By default, the Ryzen 9 9950X boasts up to 5.7 GHz of boost clock and 6.3 GHz frequency is a 10.5% uplift. The user's configuration included the Gigabyte X870 AORUS Tachyon ICE motherboard, which is yet to be officially released by Gigabyte. Nonetheless, liquid nitrogen cooling was deployed as you can see from the images, and the 6.3 GHz frequency has been validated on both 3DMark and HWBot.

With a 6.3 GHz frequency, the Ryzen 9950X achieved 22,828 points in 3DMark, which is roughly 35% higher than the usual 16,856 points it achieves on stock clocks. On HWBot, we can see the same 6.3 GHz clock alongside the setup and screenshot of wPrime and SuperPi benchmarks. With a score of 23 seconds in wPrime and 5 min 6 seconds 924ms, FatBoyNotSoSlim now sits in 2nd position in world records in both cases.

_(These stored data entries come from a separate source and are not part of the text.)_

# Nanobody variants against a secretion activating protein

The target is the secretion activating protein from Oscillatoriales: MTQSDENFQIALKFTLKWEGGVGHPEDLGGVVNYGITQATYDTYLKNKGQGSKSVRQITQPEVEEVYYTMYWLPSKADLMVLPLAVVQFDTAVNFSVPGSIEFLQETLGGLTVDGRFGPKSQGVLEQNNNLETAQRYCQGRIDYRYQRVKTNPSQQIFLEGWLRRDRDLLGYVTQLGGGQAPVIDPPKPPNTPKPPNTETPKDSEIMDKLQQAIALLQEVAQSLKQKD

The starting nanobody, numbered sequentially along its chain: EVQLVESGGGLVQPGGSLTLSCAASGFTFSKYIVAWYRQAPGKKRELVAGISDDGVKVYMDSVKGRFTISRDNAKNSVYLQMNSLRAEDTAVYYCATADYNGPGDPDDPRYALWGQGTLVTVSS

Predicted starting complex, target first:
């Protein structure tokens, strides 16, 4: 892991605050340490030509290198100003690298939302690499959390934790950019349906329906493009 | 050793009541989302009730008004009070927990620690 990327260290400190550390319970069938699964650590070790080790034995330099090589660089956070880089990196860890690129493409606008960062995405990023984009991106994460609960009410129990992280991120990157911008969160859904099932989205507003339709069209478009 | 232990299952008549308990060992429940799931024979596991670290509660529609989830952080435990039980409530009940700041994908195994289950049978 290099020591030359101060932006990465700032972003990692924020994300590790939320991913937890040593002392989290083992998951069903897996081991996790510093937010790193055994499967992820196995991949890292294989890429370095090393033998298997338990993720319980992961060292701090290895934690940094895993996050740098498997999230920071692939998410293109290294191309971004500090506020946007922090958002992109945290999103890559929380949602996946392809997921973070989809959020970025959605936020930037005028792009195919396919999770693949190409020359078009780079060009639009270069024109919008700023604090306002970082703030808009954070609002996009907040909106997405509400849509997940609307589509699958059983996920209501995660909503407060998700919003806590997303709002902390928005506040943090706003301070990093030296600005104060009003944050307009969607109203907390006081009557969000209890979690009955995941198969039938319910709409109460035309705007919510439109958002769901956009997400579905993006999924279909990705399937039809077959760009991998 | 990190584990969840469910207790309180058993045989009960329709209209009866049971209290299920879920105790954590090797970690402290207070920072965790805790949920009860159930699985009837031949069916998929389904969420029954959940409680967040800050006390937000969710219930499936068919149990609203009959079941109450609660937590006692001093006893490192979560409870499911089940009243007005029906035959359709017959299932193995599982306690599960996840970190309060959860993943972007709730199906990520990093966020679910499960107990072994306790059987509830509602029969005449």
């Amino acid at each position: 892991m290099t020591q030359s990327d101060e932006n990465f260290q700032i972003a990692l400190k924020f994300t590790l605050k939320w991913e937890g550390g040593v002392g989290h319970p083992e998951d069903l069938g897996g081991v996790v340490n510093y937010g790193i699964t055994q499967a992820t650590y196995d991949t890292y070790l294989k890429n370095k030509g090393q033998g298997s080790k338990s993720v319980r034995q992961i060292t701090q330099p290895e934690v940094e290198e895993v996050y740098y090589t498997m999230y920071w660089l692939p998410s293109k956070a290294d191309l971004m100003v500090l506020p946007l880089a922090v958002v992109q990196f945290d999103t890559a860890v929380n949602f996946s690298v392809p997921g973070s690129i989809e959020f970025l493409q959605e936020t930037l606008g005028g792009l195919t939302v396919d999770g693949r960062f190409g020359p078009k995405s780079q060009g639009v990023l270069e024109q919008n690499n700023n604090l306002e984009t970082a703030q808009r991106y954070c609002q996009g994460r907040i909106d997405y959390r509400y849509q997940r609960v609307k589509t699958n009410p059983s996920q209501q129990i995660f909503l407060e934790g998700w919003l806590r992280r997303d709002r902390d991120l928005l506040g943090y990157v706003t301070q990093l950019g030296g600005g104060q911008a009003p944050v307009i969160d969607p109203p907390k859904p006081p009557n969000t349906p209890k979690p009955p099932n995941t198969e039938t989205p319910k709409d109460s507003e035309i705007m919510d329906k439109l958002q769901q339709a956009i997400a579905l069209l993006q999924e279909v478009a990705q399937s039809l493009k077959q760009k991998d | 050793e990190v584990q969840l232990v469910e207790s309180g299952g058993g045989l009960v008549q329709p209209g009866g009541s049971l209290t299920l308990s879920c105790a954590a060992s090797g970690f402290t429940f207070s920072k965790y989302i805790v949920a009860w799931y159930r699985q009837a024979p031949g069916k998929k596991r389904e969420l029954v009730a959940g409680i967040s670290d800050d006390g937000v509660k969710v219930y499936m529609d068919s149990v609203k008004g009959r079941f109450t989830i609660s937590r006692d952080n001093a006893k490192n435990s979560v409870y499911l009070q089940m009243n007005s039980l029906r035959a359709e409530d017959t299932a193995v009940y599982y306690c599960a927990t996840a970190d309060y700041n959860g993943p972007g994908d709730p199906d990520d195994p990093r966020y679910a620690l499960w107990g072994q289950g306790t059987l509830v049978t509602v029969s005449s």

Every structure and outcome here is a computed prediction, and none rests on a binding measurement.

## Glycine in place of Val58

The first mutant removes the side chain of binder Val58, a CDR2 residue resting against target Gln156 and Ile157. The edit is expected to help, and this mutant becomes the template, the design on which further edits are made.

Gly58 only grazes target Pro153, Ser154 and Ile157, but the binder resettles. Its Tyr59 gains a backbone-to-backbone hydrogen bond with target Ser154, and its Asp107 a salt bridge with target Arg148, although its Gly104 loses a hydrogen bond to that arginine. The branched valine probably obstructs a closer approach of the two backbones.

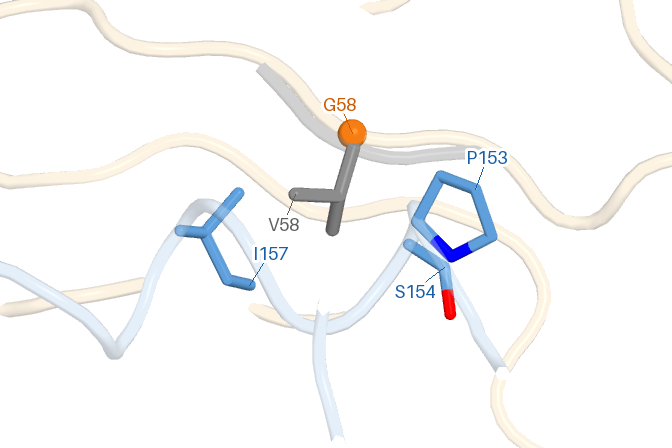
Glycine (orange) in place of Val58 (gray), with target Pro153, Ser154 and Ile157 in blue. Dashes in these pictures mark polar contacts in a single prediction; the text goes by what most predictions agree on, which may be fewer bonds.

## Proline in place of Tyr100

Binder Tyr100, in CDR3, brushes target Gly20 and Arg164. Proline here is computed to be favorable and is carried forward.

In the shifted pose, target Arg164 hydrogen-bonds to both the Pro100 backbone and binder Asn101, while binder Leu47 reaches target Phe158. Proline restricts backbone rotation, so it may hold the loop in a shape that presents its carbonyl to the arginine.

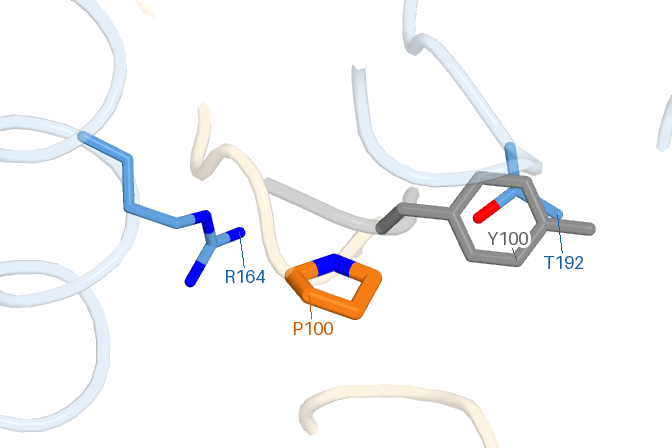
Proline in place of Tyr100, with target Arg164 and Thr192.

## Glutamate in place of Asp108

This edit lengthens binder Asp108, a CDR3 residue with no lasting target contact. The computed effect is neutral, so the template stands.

Keep in mind that the 6.3 GHz frequency is just on a single core and achieving such a frequency on all the cores isn't feasible. Nonetheless, not only does this show the overclocker's dedication and effective method of overclocking, but it also reveals the X870 AORUS Tachyon's capabilities for intensive overclocking.

The Gigabyte AORUS X870 Tachyon ICE design isn't public yet and, according to our speculations, it could look like the AORUS Z890 Tachyon ICE, which has dual memory slots on top. We don't know when Gigabyte is planning to release this model for PC builders, but it is surely going to attract many enthusiasts.